Implements the next generation of completely event-driven, non-polling
promises. ‘mirai’ may be used interchageably with ‘promises’, including
with the promise pipe %...>%
.
Asynchronous parallel / distributed backend, supporting the next level of responsiveness and scalability within Shiny, with native support for ExtendedTask.
Asynchronous parallel / distributed backend for scaling Plumber applications in production.
Allows queries using the Apache Arrow format to be handled seamlessly over ADBC database connections hosted in background processes.
Allows Torch tensors and complex objects such as models and optimizers to be used seamlessly across parallel processes.
Targets, a Make-like pipeline tool for statistics and data science,
has integrated and adopted crew
as its default high-performance
computing backend.
Crew is a distributed worker-launcher extending mirai
to different
distributed computing platforms, from traditional clusters to cloud
services.
crew.cluster
enables mirai-based workflows on traditional
high-performance computing clusters using LFS, PBS/TORQUE, SGE and
Slurm.
crew.aws.batch
extends mirai
to cloud computing using AWS Batch.
We would like to thank in particular:
Will Landau for being instrumental in
shaping development of the package, from initiating the original request
for persistent daemons, through to orchestrating robustness testing for
the high performance computing requirements of crew
and targets
.
Joe Cheng for integrating the promises
method to work seamlessly within Shiny, and prototyping event-driven
promises.
Luke Tierney of R Core, for discussion
on L’Ecuyer-CMRG streams to ensure statistical independence in parallel
processing, and making it possible for mirai
to be the first
‘alternative communications backend for R’.
Henrik Bengtsson for valuable insights leading to the interface accepting broader usage patterns.
Daniel Falbel for discussion around an
efficient solution to serialization and transmission of torch
tensors.
Kirill Müller for discussion on using ‘daemons’ to host Arrow database connections.
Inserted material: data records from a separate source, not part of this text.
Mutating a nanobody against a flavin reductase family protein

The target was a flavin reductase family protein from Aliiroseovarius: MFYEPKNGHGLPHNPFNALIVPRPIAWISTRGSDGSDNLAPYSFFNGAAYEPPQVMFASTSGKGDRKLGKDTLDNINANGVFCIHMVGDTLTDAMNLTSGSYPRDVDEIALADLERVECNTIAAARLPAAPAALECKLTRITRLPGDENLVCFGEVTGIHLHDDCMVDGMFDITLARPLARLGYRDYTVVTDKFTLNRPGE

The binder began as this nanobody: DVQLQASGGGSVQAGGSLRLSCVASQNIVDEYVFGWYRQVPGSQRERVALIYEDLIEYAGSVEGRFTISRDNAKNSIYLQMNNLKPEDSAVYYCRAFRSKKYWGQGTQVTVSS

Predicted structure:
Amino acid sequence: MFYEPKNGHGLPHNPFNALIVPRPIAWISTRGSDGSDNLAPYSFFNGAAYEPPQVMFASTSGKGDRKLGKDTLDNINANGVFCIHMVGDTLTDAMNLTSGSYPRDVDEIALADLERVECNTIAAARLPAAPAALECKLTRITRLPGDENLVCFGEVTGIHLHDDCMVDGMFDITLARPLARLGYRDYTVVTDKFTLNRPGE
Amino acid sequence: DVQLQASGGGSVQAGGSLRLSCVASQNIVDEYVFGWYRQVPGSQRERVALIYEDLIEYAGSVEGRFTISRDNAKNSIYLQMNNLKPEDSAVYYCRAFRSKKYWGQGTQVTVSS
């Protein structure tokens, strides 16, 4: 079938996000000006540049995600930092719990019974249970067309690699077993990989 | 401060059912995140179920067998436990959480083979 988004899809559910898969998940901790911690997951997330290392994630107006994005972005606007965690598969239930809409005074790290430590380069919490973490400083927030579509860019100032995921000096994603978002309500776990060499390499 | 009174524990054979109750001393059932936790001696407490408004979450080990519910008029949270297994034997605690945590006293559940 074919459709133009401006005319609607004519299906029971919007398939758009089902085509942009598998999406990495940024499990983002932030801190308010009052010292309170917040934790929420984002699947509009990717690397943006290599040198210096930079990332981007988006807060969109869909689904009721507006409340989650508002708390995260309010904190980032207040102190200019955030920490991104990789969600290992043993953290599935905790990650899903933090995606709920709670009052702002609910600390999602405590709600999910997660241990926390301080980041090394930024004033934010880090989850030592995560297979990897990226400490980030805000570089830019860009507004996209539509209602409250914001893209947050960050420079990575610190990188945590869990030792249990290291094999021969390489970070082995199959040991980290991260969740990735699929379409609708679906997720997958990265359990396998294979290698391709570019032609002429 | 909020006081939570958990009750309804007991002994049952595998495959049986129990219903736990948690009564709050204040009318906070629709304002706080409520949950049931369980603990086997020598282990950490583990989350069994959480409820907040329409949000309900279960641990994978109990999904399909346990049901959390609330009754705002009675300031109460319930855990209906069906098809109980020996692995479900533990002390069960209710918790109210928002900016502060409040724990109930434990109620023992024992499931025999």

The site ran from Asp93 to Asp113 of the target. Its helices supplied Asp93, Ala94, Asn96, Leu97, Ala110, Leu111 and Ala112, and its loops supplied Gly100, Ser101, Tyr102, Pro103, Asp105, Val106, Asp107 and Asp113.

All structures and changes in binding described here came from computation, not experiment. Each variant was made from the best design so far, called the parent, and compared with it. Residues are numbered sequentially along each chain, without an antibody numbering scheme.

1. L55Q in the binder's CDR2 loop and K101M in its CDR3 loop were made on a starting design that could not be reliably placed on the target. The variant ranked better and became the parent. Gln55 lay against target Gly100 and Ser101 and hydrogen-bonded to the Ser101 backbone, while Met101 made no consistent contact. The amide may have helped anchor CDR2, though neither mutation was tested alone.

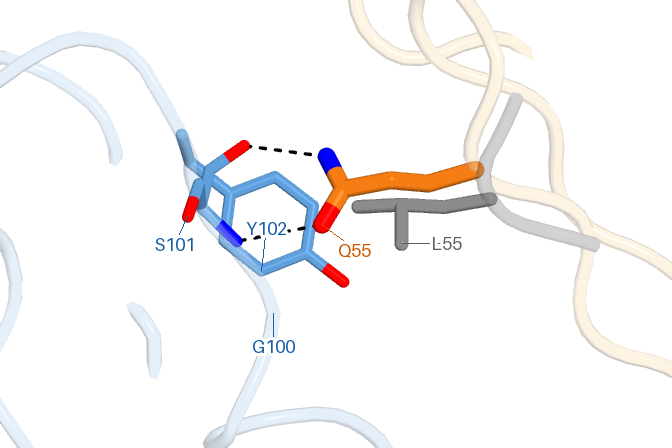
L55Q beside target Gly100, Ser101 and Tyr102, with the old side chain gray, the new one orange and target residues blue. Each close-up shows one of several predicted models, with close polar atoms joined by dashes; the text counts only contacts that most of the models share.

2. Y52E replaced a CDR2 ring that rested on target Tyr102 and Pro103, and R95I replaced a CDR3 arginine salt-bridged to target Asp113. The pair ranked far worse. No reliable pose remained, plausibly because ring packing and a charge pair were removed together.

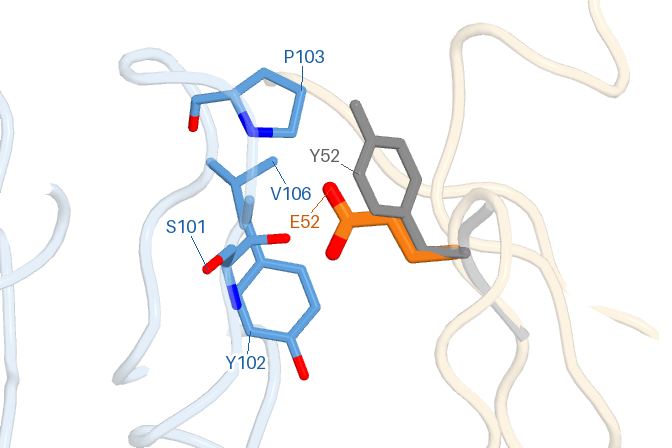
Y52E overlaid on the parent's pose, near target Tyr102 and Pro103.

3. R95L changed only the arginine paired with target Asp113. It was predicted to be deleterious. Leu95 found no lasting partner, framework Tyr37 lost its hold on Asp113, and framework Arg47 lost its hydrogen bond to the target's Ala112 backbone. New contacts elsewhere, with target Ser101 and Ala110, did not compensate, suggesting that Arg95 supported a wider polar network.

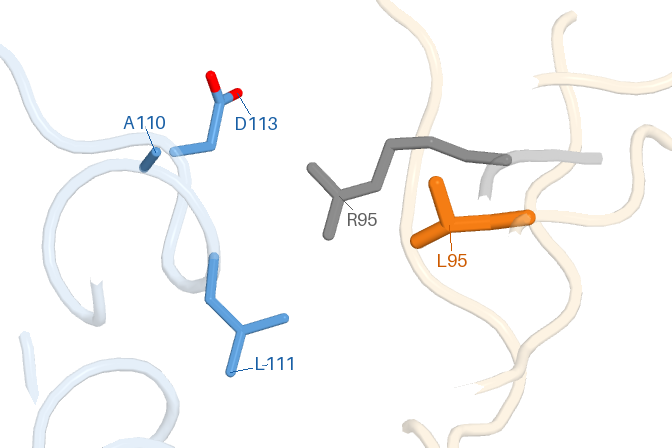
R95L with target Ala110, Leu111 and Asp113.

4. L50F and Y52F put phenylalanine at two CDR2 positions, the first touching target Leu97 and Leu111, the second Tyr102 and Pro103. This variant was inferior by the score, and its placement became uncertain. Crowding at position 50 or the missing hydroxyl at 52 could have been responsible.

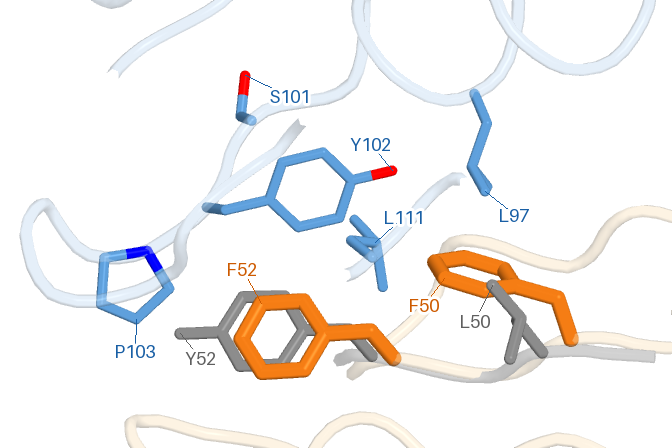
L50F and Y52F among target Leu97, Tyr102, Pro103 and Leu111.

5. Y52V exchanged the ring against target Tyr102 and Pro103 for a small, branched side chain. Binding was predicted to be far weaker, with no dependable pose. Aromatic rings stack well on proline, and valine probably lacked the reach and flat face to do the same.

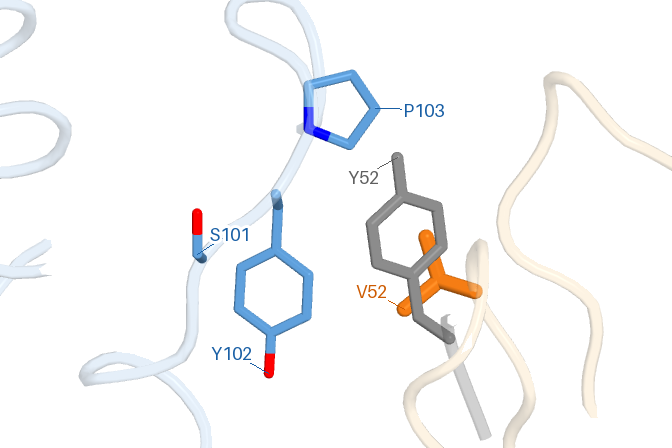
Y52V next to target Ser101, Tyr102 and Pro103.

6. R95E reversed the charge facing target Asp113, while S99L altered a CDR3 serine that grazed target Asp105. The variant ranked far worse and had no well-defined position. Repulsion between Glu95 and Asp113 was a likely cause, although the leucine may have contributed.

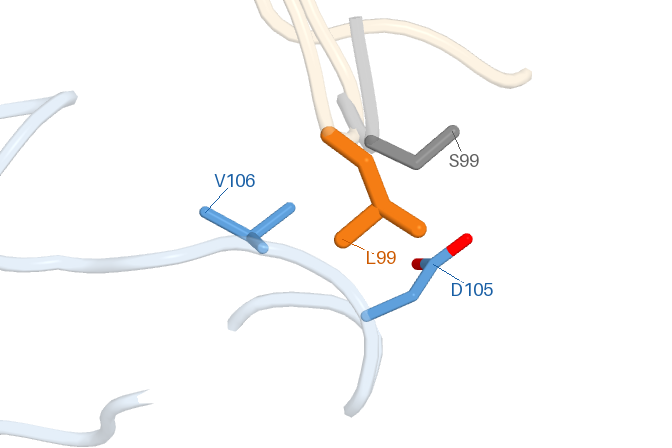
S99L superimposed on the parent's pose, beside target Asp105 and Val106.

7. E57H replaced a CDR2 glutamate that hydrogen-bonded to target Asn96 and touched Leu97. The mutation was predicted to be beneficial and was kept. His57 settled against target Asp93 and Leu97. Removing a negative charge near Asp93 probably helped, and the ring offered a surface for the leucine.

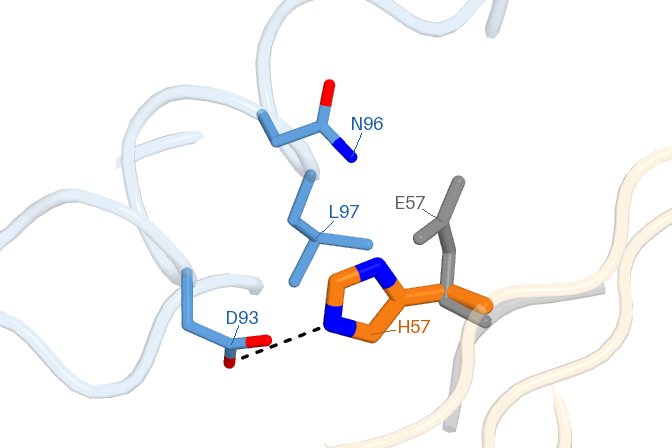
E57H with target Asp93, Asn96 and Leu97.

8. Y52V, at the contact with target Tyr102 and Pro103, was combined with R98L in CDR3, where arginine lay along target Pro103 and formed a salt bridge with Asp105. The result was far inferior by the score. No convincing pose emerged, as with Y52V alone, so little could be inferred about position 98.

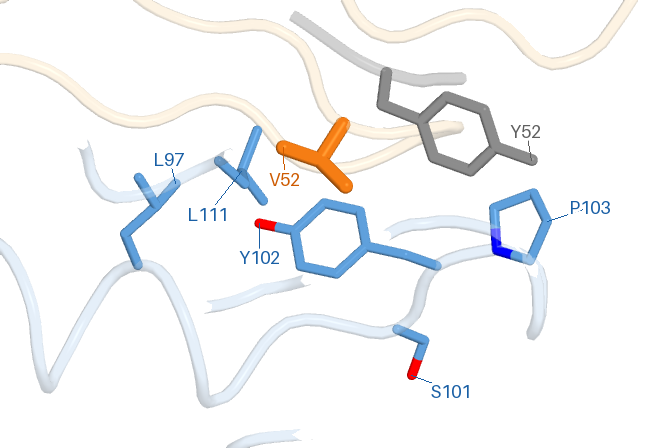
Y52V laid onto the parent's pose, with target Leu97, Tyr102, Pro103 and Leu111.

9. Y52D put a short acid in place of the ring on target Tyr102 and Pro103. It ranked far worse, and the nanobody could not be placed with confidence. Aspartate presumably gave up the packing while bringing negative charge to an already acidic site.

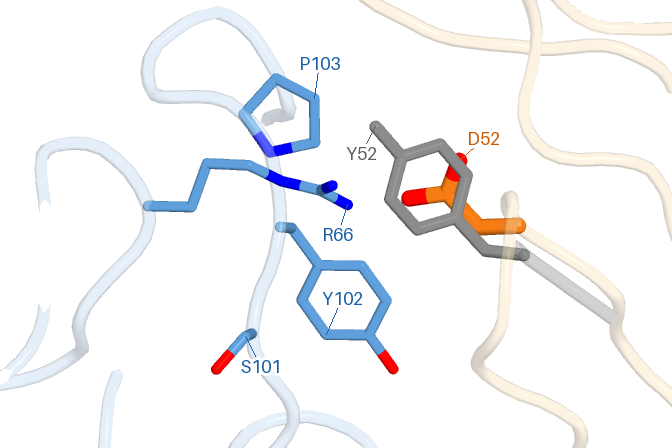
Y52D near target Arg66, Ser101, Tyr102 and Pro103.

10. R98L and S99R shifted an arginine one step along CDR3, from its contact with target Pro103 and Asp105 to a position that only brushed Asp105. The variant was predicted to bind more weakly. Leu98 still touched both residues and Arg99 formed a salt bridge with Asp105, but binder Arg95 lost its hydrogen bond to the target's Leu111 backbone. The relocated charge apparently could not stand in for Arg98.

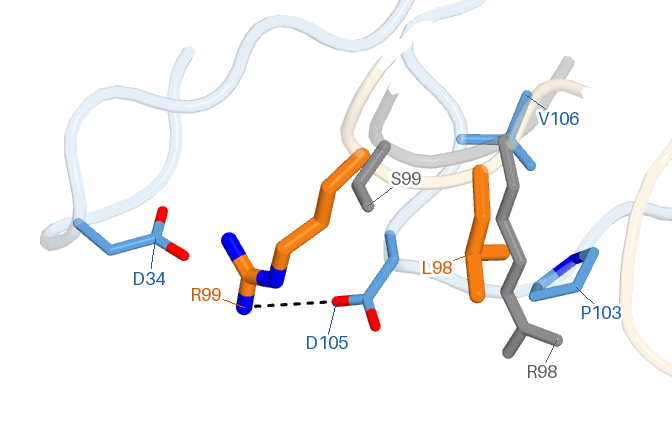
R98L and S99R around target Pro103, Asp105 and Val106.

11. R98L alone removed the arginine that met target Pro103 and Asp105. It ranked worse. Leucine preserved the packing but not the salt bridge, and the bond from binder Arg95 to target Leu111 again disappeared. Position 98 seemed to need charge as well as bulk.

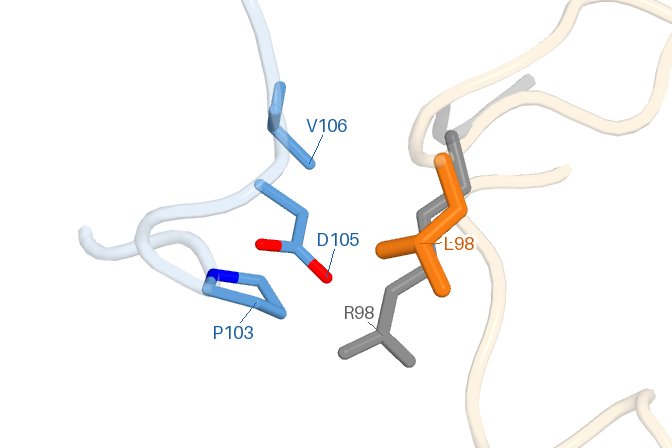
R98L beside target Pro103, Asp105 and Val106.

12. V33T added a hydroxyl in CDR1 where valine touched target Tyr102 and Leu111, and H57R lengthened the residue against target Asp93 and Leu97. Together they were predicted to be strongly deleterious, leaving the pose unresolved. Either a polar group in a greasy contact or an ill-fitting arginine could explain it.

for funding work on the TLS implementation in nanonext
, used to
provide secure connections in mirai
.
Install the latest release from CRAN:
install.packages("mirai")
The current development version is available from R-universe:
install.packages("mirai", repos = "https://shikokuchuo.r-universe.dev")
◈ mirai R package: https://shikokuchuo.net/mirai/
◈ nanonext R
package: https://shikokuchuo.net/nanonext/
mirai is listed in CRAN High Performance Computing Task View:
https://cran.r-project.org/view=HighPerformanceComputing
–
Please note that this project is released with a Contributor Code of Conduct. By participating in this project you agree to abide by its terms.